Daniel Günther

Daniel Günther
Ministerpräsident

| Nr. 240/16

CDU-Landtagsfraktion fordert Residenzpflicht für schleswig-holsteinische Minister

Die CDU-Fraktion im Schleswig-Holsteinischen Landtag will nach dem Vorbild der Freien und Hansestadt Hamburg mit einer Verfassungsänderung erreichen, dass Kabinettsmitglieder künftig Schleswig-Holsteiner sein oder zumindest werden müssen. Einen entsprechenden Antrag für die kommende Landtagssitzung hat die CDU-Landtagsfraktion heute (27. Mai 2016) gestellt.

„Wer als Minister auf die Verfassung seines Landes schwört, der muss auch dort leben. Eigentlich ist das eine Selbstverständlichkeit. Wenn jedoch drei von vier SPD-Kabinettsmitgliedern bis heute ihren Lebensmittelpunkt in Hamburg haben, dann muss der Landtag für die Zukunft ein Zeichen setzen“, begründete der CDU-Landtagsfraktionsvorsitzende Daniel Günther den Antrag.

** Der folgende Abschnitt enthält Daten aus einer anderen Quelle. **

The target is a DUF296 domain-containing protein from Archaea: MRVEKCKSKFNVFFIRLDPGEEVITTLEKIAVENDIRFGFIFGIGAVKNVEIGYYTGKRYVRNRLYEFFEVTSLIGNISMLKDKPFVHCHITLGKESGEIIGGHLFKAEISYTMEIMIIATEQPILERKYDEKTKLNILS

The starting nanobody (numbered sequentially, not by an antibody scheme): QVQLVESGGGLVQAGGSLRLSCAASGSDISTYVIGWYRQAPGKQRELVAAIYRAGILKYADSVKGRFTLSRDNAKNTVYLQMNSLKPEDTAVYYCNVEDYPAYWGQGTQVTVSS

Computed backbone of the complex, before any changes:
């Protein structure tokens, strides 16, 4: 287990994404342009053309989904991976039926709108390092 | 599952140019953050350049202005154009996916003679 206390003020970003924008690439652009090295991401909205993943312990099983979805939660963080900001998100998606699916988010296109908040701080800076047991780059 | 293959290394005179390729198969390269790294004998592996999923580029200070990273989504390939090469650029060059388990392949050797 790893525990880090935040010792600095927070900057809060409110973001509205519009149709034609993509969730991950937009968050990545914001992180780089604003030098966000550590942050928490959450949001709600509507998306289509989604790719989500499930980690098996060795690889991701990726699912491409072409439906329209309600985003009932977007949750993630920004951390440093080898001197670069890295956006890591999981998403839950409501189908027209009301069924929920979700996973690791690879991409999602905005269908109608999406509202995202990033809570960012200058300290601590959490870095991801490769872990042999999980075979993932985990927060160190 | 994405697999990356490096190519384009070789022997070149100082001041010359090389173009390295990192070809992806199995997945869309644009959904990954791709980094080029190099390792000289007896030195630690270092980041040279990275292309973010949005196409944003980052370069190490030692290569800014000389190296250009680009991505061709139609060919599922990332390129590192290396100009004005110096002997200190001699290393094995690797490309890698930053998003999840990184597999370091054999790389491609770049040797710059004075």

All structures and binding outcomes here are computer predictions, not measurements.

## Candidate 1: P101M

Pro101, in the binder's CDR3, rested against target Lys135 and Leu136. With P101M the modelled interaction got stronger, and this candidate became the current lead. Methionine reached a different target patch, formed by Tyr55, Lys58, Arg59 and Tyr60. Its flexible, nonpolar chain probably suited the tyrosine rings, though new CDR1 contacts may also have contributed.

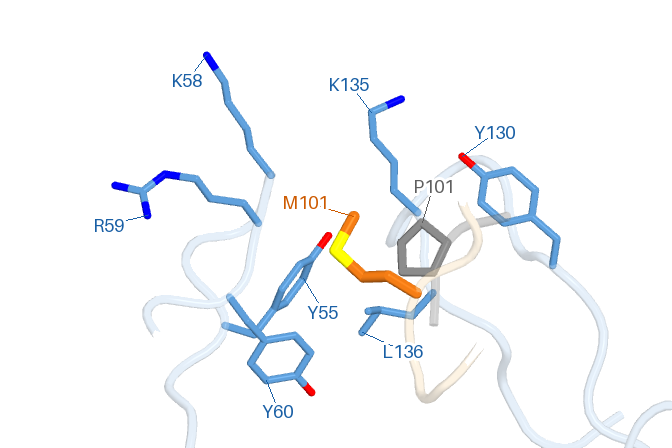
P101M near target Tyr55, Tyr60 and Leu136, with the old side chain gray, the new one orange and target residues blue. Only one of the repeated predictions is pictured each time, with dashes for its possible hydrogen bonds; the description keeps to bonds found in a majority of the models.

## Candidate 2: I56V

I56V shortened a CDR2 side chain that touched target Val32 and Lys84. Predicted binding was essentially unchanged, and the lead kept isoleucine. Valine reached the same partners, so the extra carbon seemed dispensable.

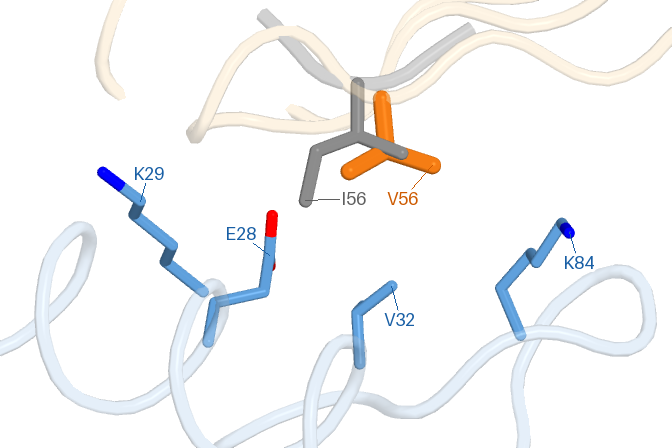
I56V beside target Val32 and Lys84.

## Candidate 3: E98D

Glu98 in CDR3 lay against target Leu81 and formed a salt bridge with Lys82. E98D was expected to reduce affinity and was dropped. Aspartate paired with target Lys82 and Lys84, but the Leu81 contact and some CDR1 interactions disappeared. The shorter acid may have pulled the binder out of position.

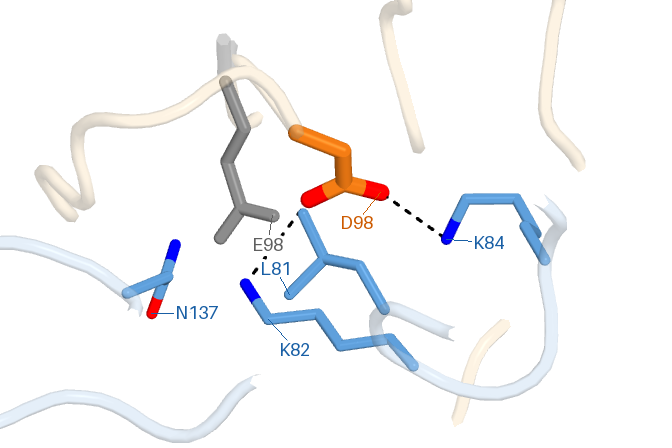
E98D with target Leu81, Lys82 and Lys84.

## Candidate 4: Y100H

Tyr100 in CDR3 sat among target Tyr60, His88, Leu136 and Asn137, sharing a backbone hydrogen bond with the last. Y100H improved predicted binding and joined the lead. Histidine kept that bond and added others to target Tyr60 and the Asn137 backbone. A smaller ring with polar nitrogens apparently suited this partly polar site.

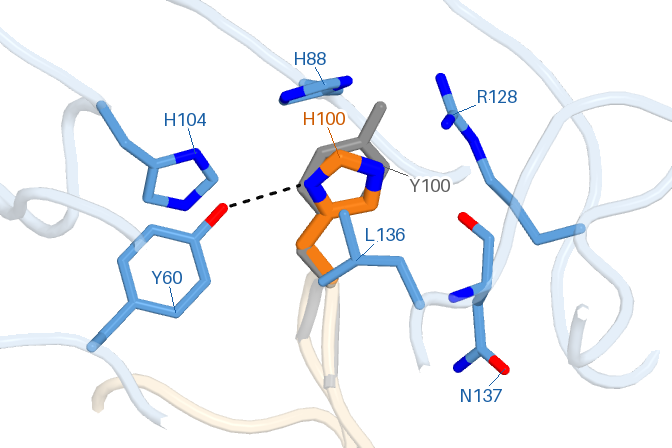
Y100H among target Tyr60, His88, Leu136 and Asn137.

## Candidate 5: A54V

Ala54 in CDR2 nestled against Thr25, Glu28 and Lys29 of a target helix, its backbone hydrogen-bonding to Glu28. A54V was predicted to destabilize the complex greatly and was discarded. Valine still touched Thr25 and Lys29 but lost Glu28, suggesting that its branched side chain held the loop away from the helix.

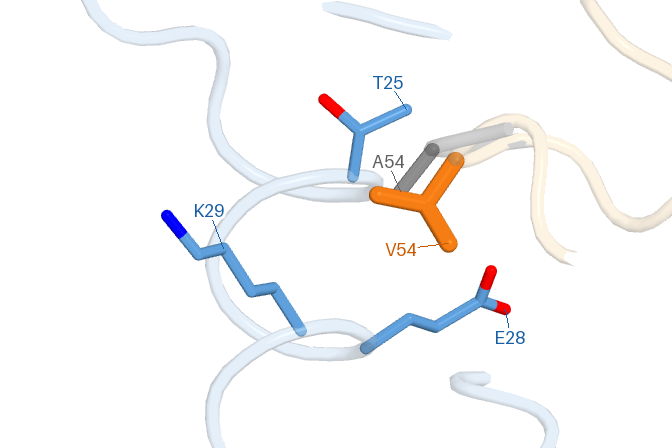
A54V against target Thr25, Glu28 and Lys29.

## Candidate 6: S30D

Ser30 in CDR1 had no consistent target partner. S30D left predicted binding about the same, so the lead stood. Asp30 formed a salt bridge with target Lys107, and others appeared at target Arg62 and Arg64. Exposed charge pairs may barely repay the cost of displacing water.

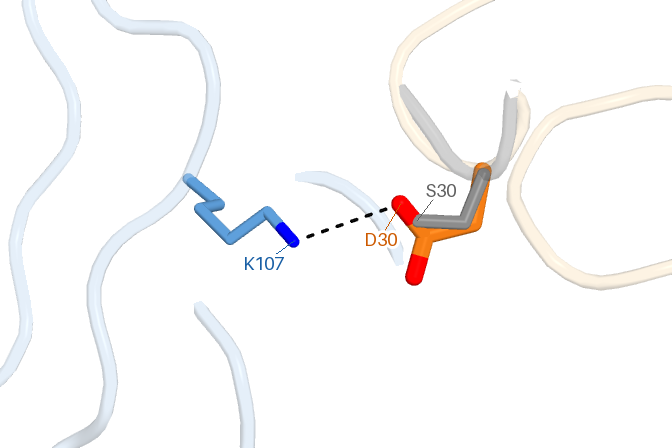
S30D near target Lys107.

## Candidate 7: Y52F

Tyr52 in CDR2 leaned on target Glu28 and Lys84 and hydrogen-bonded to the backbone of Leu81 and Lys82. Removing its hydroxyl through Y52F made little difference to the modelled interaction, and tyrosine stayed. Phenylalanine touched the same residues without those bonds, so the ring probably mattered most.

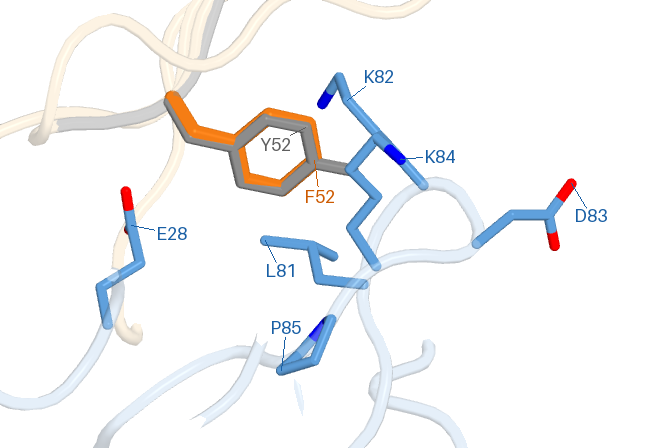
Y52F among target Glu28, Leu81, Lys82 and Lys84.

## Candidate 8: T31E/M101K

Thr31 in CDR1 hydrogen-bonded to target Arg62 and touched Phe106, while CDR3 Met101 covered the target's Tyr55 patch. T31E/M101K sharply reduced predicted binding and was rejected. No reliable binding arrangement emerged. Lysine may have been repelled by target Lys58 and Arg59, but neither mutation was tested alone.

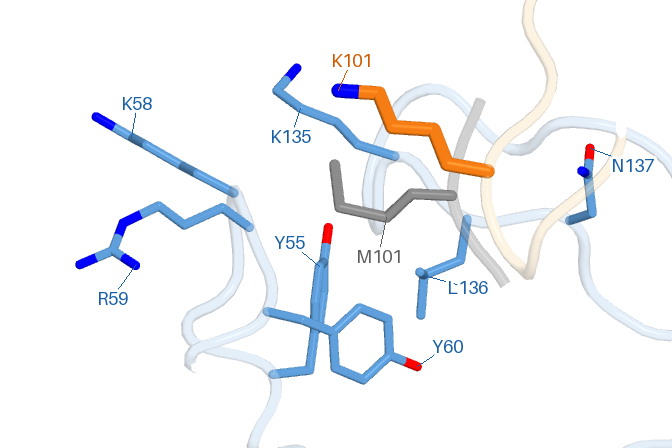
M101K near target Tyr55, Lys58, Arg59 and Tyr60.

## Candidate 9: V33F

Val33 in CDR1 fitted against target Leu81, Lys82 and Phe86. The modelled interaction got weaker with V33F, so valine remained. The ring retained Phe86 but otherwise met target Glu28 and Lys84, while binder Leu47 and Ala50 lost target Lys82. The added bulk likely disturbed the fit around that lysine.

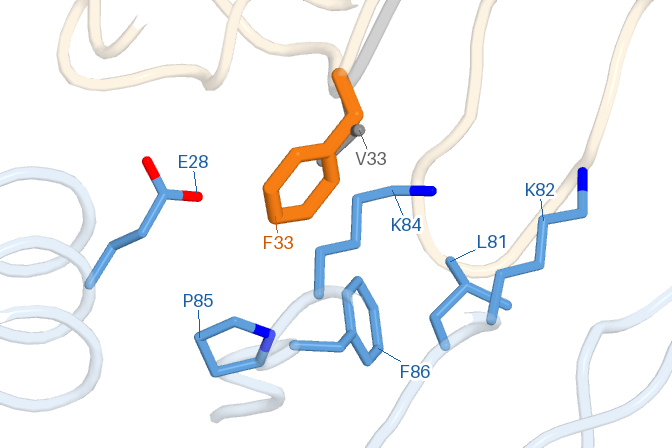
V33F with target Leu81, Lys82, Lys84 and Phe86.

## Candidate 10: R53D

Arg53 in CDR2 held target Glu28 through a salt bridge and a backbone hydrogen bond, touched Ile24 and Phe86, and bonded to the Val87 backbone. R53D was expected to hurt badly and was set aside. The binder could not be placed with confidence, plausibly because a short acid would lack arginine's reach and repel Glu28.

Es sei ohnehin befremdlich gewesen, dass Ministerpräsident Albig Schleswig-Holstein zwar als sein Lieblingsland bezeichnet, jedoch fast die Hälfte seiner Kabinettsmitglieder aus Hamburg berufen habe. Bis heute sei es Albig nicht gelungen, sie nach ihrem Amtsantritt zu einem Umzug nach Schleswig-Holstein zu bewegen. „Ein Ministeramt ist eben mehr als irgendein Arbeitsplatz, zu dem man pendelt. Das ist eine Frage der Überzeugung.“, so Günther.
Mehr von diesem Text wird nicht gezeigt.